What to produce:
The entries below contain pictures, which are to be left out; write out exactly, and only, the lines from the line with "## 1. Y33I+N53R" up to and including the line with "## 2. F52Y+N99S".

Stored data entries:

______________________________

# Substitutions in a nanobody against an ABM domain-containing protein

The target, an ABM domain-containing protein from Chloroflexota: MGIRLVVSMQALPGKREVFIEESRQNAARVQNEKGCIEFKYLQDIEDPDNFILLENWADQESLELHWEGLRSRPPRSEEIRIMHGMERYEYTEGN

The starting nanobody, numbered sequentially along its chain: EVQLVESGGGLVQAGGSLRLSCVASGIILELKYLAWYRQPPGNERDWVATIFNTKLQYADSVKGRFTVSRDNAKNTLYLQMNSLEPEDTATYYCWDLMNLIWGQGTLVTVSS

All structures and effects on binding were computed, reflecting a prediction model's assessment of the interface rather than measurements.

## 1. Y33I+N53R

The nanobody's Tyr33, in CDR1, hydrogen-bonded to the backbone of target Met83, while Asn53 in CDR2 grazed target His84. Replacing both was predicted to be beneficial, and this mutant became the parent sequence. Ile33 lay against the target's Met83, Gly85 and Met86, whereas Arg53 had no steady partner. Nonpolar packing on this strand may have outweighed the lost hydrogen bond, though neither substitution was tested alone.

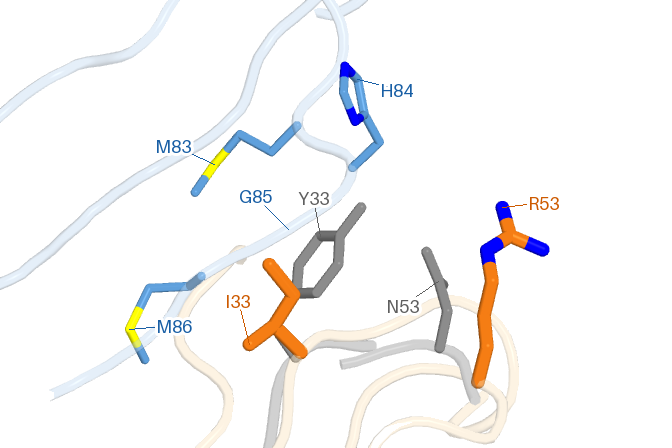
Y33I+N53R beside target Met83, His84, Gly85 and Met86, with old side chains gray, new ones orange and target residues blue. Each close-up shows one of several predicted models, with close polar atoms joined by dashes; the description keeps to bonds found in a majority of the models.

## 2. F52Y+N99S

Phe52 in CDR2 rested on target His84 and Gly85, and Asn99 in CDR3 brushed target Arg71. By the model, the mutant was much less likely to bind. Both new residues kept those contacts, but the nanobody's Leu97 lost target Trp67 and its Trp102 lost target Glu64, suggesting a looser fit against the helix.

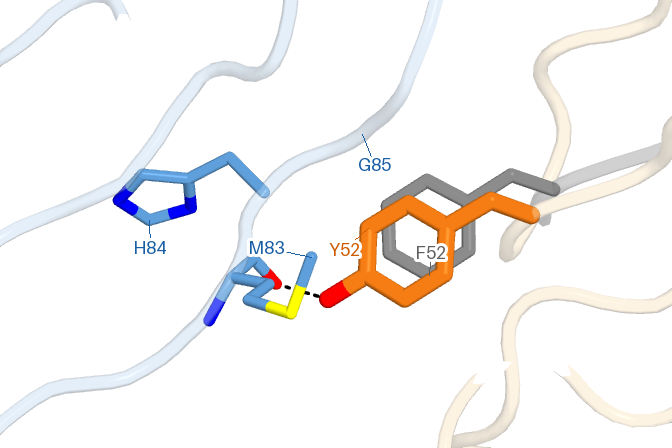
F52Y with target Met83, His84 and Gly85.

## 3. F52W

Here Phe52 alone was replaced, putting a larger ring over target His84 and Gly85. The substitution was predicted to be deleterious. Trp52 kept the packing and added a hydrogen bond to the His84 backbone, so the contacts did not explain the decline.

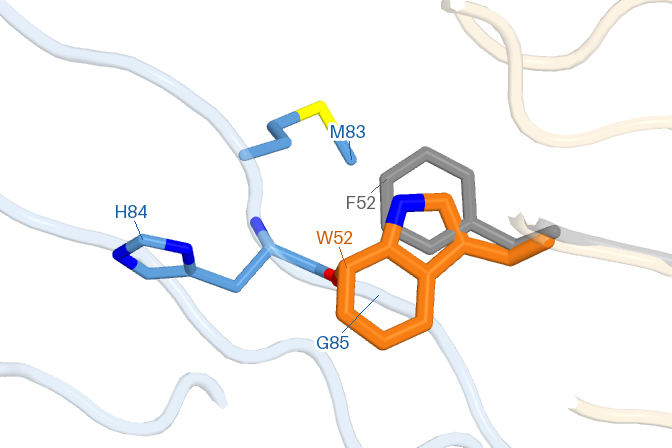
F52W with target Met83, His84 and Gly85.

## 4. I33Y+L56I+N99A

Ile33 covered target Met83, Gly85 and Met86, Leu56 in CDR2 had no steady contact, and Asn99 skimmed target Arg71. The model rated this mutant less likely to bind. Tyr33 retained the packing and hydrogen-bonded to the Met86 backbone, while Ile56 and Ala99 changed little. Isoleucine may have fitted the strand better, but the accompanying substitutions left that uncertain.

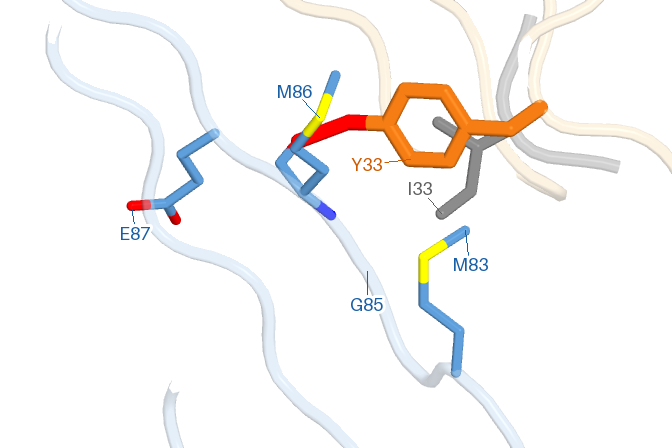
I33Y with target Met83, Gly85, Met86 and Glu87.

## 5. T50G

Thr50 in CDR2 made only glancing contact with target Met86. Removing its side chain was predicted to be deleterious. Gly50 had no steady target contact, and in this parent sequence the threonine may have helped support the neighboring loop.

______________________________

Answer section:
## 1. Y33I+N53R

The nanobody's Tyr33, in CDR1, hydrogen-bonded to the backbone of target Met83, while Asn53 in CDR2 grazed target His84. Replacing both was predicted to be beneficial, and this mutant became the parent sequence. Ile33 lay against the target's Met83, Gly85 and Met86, whereas Arg53 had no steady partner. Nonpolar packing on this strand may have outweighed the lost hydrogen bond, though neither substitution was tested alone.

Y33I+N53R beside target Met83, His84, Gly85 and Met86, with old side chains gray, new ones orange and target residues blue. Each close-up shows one of several predicted models, with close polar atoms joined by dashes; the description keeps to bonds found in a majority of the models.

## 2. F52Y+N99S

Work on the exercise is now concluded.